За долгие годы у меня выработался очень простой критерий успешности той или иной поездки, выражающийся в количестве написанных работ. Хотя в последнее время я стал дольше работать над полотном, ибо, чем больше и внимательнее вглядываешься в натуру, тем сильнее натура захватывает тебя, гипнотизирует, подчиняет себе. Как там написано у Ницше? Кажется: «Если долго смотреть в бездну, то бездна начинает смотреться в тебя». А у неё взгляд дракона, которому, если верить Толкиену, лучше не глядеть в глаза.
В Троицке я написал очень немного. Подмосковье – это, конечно, совсем не Москва, ни по характеру, ни по наружности, ни по желанию выдать себя за что-нибудь другое. Здесь можно быть деятельным, но совсем не для того придуманы эти великолепнейшие места, усыпанные санаториями и домами отдыха. И я больше бродил по заросшим берегам Десны и, подобно древнекитайским живописцам, занимался созерцанием, рисуя на свитках воображения «остриём мысли».

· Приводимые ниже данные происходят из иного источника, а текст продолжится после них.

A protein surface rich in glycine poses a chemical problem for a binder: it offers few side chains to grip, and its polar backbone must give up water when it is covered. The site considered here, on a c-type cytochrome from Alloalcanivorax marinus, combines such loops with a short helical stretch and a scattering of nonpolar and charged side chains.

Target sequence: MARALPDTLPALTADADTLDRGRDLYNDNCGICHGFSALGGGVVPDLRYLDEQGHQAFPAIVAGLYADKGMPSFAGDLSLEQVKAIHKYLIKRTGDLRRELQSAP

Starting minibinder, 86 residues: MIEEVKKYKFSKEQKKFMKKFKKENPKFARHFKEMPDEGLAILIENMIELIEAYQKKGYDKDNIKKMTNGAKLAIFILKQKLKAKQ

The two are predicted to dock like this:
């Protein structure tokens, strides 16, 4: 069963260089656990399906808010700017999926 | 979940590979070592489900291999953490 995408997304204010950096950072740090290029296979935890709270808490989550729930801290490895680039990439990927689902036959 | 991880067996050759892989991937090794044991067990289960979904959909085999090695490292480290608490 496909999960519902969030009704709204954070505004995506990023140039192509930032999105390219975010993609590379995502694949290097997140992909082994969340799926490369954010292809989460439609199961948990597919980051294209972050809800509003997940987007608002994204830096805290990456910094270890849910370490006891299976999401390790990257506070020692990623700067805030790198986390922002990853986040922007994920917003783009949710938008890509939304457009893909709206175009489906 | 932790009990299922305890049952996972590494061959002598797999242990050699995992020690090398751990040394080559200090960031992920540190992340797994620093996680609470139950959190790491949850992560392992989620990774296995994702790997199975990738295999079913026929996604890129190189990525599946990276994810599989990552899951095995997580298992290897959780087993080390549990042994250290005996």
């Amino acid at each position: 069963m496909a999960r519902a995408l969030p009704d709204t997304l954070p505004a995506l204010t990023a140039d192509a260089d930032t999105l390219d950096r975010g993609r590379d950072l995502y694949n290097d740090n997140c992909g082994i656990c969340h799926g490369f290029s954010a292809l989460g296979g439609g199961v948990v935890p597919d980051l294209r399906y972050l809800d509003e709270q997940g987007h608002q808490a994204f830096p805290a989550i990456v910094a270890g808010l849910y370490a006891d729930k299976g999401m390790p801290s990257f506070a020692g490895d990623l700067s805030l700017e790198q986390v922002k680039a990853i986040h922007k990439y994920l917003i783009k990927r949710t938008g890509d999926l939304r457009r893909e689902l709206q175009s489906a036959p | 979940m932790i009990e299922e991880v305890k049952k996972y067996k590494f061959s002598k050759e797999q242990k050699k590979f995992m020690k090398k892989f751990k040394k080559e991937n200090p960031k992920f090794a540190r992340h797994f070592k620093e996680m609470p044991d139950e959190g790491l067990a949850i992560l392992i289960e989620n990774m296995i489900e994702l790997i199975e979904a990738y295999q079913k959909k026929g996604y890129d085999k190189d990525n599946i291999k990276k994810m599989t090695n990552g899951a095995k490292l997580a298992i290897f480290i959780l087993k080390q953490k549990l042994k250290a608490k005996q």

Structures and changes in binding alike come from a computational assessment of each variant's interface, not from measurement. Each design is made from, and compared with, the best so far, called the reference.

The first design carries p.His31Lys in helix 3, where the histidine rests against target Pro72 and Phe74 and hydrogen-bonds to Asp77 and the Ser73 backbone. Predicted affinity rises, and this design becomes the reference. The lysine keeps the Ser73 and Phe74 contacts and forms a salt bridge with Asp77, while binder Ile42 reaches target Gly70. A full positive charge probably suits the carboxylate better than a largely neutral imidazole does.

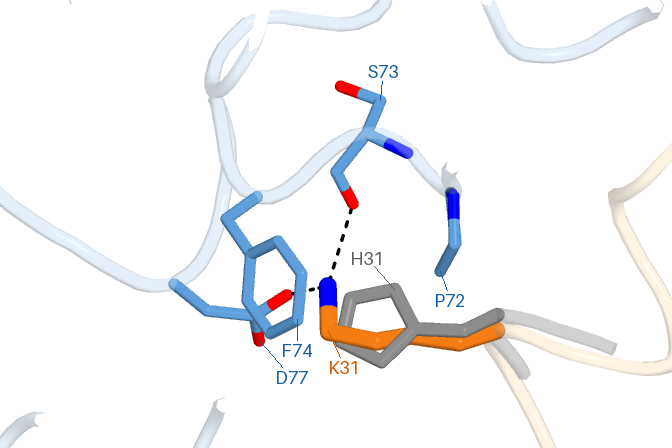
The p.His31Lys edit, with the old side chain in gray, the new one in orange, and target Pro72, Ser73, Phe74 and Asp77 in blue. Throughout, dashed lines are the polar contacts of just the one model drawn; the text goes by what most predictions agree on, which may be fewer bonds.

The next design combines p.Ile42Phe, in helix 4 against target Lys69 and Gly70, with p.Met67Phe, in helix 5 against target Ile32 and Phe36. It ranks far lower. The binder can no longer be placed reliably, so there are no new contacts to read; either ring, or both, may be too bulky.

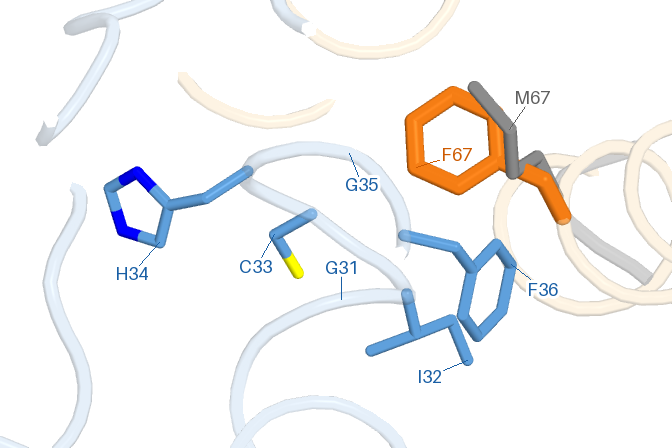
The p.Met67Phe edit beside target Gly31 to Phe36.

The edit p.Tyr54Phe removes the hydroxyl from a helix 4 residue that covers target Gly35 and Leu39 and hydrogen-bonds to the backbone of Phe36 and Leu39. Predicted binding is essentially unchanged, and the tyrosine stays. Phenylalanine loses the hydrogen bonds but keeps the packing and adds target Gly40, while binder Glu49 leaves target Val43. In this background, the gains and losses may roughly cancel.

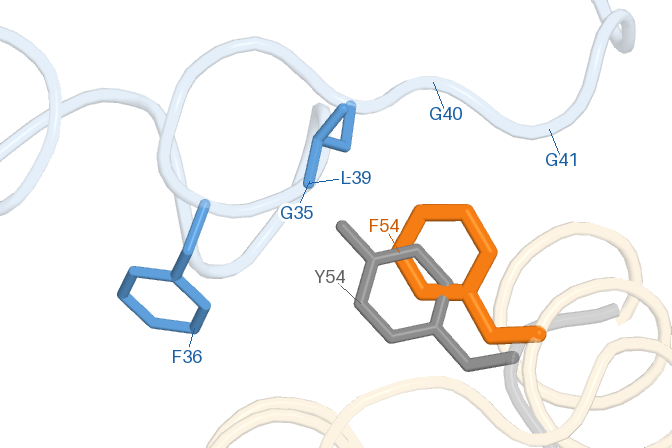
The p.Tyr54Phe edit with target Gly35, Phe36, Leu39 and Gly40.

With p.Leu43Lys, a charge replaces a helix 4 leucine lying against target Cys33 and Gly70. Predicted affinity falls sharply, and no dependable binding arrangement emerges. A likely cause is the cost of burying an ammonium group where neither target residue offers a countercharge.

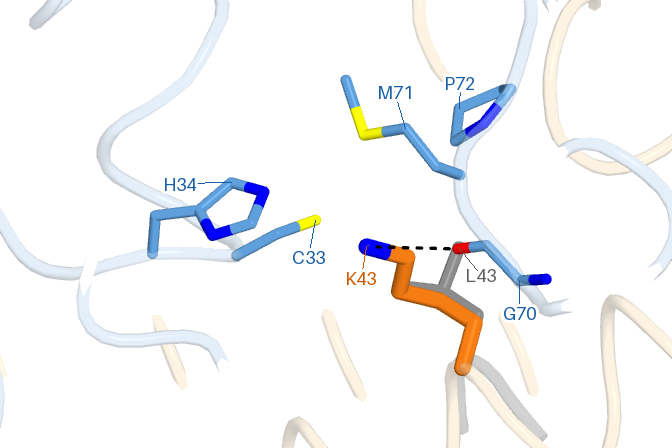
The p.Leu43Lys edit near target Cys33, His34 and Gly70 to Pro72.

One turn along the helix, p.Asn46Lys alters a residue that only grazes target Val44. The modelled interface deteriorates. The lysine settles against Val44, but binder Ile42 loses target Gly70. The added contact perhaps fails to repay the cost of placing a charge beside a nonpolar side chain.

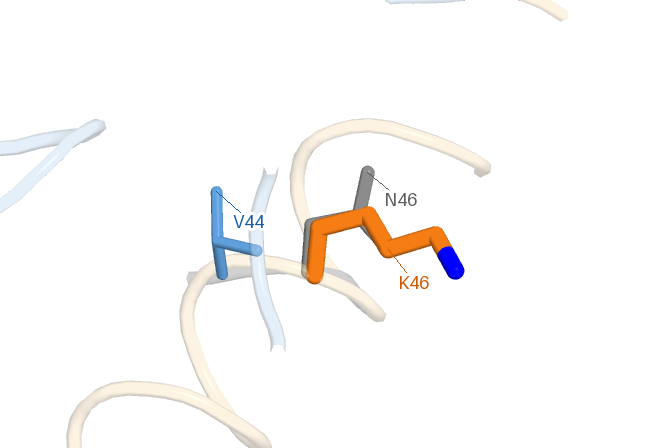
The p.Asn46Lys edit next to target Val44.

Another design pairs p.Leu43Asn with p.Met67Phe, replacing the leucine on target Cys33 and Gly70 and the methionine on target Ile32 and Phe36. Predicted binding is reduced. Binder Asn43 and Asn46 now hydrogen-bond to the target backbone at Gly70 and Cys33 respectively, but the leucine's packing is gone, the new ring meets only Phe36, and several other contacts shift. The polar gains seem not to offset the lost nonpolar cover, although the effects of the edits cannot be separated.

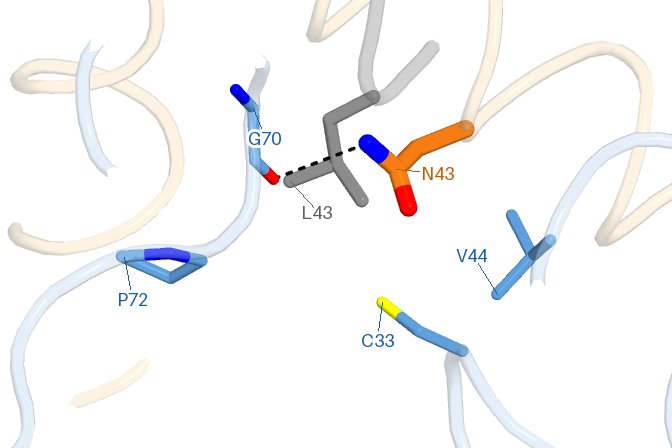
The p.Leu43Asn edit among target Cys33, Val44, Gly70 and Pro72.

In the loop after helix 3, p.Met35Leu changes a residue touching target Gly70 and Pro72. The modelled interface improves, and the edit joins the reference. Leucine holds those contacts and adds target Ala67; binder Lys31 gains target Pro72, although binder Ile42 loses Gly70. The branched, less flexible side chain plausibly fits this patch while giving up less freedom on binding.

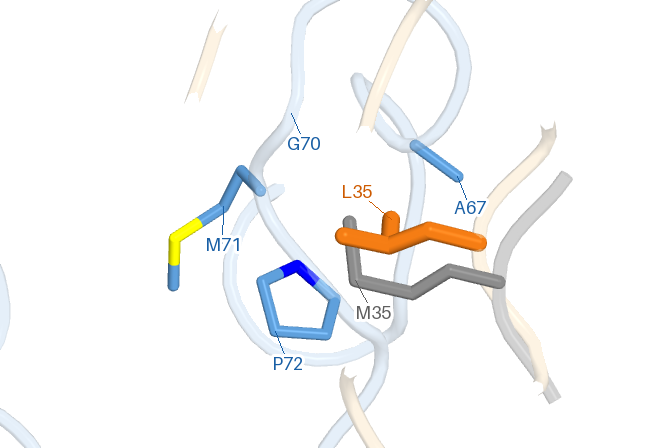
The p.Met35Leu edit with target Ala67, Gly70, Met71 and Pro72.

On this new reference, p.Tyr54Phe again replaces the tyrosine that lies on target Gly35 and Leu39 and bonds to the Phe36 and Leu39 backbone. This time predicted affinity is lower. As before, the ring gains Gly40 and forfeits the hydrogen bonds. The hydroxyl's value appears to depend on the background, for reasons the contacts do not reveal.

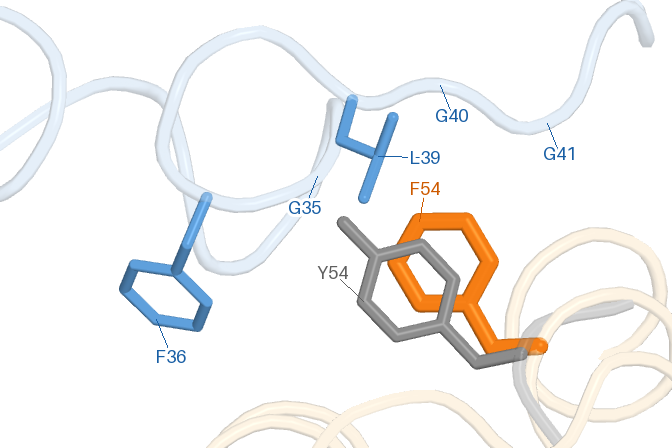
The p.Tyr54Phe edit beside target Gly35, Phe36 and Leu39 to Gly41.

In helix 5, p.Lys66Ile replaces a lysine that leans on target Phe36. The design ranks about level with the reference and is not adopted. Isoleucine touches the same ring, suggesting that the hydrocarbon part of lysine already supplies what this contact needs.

Кто-нибудь скажет, что такие картины рассыпаются даже от вздрагивания век или случайного соприкосновения образов. Но разве не умирают холсты и не осыпаются краски? Разница лишь в том, сколько чему отпущено и сколько людей об этом когда-нибудь позабудет. Вспомните наставление Карамзина и завораживающие узоры на поверхности воды, оставляемые игрой серебристых рыб – обманываться необходимо, пребывая в радости.
… Дома тёмной охры, дома с высокими окнами, тяжёлыми проёмами и крупным рустом первых этажей. В парадном – тусклая облезлая лампочка в потолке; стены, выкрашенные зелёной масляной краской; какие-то люки, кафель пола, зарешёченный ход в подвальное помещение…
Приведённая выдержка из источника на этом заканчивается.